**Task goal**
Scanning the entries below, copy every line that contains the word "Labilibaculum".

************

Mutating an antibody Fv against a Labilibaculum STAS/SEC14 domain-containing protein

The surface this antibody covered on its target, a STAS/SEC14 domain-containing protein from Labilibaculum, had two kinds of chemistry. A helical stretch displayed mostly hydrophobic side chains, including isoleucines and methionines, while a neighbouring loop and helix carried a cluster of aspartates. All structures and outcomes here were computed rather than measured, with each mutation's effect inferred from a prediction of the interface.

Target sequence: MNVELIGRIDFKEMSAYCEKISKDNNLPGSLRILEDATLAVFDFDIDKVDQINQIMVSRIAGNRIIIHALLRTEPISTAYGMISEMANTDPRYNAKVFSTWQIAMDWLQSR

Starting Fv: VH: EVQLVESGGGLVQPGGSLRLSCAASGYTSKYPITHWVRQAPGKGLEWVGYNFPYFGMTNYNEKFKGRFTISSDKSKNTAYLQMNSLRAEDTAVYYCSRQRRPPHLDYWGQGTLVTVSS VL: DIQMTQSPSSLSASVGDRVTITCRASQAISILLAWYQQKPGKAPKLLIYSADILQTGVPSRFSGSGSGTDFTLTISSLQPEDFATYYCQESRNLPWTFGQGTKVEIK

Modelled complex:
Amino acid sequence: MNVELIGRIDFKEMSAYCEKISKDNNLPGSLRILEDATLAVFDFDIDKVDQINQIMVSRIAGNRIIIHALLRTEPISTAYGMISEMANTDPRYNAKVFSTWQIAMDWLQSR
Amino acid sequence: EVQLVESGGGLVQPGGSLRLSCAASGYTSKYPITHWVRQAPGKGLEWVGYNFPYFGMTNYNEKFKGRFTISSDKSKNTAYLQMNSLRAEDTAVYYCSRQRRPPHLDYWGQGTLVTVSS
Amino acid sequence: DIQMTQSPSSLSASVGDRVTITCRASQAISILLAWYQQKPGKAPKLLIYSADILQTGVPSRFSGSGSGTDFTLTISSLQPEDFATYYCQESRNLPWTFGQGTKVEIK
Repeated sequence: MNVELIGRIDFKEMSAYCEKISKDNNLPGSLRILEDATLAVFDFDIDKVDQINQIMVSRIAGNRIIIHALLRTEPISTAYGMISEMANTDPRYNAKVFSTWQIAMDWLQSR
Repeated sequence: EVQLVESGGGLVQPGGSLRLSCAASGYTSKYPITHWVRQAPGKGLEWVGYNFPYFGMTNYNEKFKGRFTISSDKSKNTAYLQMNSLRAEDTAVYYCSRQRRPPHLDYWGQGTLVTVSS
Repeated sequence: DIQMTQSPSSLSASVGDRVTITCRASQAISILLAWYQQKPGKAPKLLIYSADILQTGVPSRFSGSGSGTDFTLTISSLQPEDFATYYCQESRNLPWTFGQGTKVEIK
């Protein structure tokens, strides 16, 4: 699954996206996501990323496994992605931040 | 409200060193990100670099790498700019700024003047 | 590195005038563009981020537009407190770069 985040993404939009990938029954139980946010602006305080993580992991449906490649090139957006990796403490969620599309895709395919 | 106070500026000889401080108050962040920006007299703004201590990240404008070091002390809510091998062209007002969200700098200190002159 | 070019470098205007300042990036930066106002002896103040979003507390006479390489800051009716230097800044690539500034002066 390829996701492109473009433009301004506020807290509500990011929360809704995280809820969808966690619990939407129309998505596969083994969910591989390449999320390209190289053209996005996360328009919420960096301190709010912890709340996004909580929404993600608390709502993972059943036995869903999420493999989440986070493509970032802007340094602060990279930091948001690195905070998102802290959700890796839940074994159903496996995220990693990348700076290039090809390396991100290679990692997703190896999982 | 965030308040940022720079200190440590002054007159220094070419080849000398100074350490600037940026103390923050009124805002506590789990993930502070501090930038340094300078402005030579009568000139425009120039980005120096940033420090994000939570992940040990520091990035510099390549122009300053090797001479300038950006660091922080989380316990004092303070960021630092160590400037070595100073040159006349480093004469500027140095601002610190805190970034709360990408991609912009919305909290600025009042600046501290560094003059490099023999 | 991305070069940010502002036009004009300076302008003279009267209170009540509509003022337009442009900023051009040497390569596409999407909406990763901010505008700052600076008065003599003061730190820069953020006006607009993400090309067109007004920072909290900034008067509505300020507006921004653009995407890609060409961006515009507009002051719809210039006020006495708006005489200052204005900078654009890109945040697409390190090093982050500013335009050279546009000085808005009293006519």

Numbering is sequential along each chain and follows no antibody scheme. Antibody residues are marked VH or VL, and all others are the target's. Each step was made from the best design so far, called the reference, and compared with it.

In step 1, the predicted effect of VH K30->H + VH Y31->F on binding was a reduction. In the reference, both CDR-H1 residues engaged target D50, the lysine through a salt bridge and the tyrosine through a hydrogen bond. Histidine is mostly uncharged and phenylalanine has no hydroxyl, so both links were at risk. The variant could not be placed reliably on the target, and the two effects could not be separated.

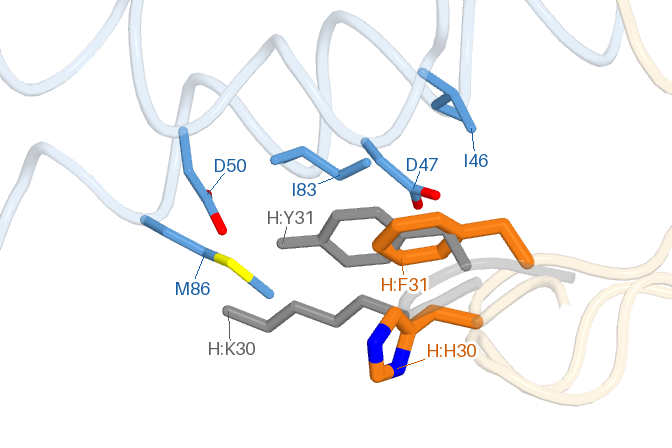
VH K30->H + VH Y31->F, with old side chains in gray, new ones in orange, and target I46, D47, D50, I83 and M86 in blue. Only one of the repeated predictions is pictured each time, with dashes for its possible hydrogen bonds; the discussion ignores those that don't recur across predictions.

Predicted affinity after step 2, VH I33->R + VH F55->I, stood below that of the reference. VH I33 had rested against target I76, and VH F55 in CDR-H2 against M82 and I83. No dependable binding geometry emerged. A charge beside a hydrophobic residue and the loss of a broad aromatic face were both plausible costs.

************

**Final answer**
Mutating an antibody Fv against a Labilibaculum STAS/SEC14 domain-containing protein
The surface this antibody covered on its target, a STAS/SEC14 domain-containing protein from Labilibaculum, had two kinds of chemistry. A helical stretch displayed mostly hydrophobic side chains, including isoleucines and methionines, while a neighbouring loop and helix carried a cluster of aspartates. All structures and outcomes here were computed rather than measured, with each mutation's effect inferred from a prediction of the interface.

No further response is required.